Re:Lunatic blogger (Score:3, Insightful)
Those are reactions from around the world (though admittedly from seeming lunatics like myself).
Re:Intriguing (Score:4, Insightful)
Here's an industry related question, how does high frequency trading benefit the general public? The push towards regnms, the push towards faster and faster executions---how does all this benefit Joe Investor? What is SEC thinking?
I doubt Joe Investor cares if his trade executes within a microsecond or in a few minutes. I even doubt he cares that much about the 1% price difference he may enjoy (or regret) from his investment within a week.
So why is everyone in the industry assuming Joe Investor is a day-trader with an algorithm at his desk? Even the active investors I've met keep stocks for sometime---the only "day-traders" I've met aren't in the investment business---they're there to benefit from minute-by-minute price fluctuation---leaching (by tiny amounts) the profits of long term participants.
I guess what I'm saying is, if high frequency trading is a billion dollar industry---those billions of dollars, in small amounts, were directly taken out of pockets of long-term investors---they're the inefficiency in the market.
Re:Clarification (Score:3, Insightful)
Sorry, what? They manipulated the market by buying and selling stock? How could they be convicted for trading? How can a buy or a sale constitute a "misleading signal"? Misleading whom? In relation to what fundamental truth?

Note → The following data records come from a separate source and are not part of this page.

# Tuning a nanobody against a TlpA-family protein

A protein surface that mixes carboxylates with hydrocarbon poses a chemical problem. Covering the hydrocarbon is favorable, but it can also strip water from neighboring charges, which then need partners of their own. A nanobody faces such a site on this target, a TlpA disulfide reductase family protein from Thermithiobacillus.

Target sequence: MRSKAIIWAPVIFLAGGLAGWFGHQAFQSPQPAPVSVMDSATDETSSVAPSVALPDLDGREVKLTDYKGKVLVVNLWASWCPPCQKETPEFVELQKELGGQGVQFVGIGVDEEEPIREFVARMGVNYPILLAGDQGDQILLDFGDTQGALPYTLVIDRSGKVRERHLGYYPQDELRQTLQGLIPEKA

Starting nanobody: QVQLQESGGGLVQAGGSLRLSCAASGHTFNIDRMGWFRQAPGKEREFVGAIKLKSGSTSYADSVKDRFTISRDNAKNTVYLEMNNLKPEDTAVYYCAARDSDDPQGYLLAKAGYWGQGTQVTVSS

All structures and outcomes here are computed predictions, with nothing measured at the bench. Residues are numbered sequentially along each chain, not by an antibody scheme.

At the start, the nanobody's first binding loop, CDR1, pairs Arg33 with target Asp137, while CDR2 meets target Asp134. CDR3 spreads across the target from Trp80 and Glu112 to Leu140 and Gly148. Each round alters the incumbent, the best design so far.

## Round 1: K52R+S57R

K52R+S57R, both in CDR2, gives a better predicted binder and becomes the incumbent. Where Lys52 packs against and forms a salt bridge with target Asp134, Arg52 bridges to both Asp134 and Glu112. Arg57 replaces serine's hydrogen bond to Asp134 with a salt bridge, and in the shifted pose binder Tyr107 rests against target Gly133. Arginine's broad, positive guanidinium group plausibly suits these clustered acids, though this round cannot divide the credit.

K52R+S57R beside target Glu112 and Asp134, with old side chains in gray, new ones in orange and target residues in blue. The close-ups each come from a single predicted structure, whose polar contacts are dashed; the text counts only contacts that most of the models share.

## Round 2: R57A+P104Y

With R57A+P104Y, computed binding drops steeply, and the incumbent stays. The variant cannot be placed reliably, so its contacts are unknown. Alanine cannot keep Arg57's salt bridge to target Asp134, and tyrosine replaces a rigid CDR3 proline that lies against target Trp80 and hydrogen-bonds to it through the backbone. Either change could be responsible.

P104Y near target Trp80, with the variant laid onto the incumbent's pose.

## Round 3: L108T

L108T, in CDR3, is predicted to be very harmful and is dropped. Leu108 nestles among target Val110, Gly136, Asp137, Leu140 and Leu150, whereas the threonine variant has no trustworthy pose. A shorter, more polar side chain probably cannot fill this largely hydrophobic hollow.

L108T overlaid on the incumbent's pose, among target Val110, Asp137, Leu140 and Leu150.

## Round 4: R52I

Re:Intriguing (Score:3, Insightful)
The prominence of HFT does two things. Firstly, it makes the market liquid and more efficient - the difference between the prices at which Joe Investor can buy or sell a stock is probably down to fractions of a penny. Which you don't notice on the individual scale, but it improves the functioning of the whole market.
Secondly, and this is the more controversial factor, it can make the market more sensitive. See the recent article about the chicago futures whatchumacallit - note that it started due to an actual owner of whatever the commodity was (lumber? I forget) wanting to offload $4B worth. The HFT algorithms got wind of it, the price dived down a ways, the seller lost a substantial amount of money, then the market realised it was essentially a fuss about nothing and the price recovered.
Now, you could say that the HFT guys turned the molehill into a mountain. But personally I'd prefer to hear about it when someone tries to sell $4B of what I was just about to buy on the cheap. Thanks to the HFT folks, now the market as a whole twitches, where previously it would be only the big, well-informed investment trusts who heard about it. Up to you whether you think that's better or worse.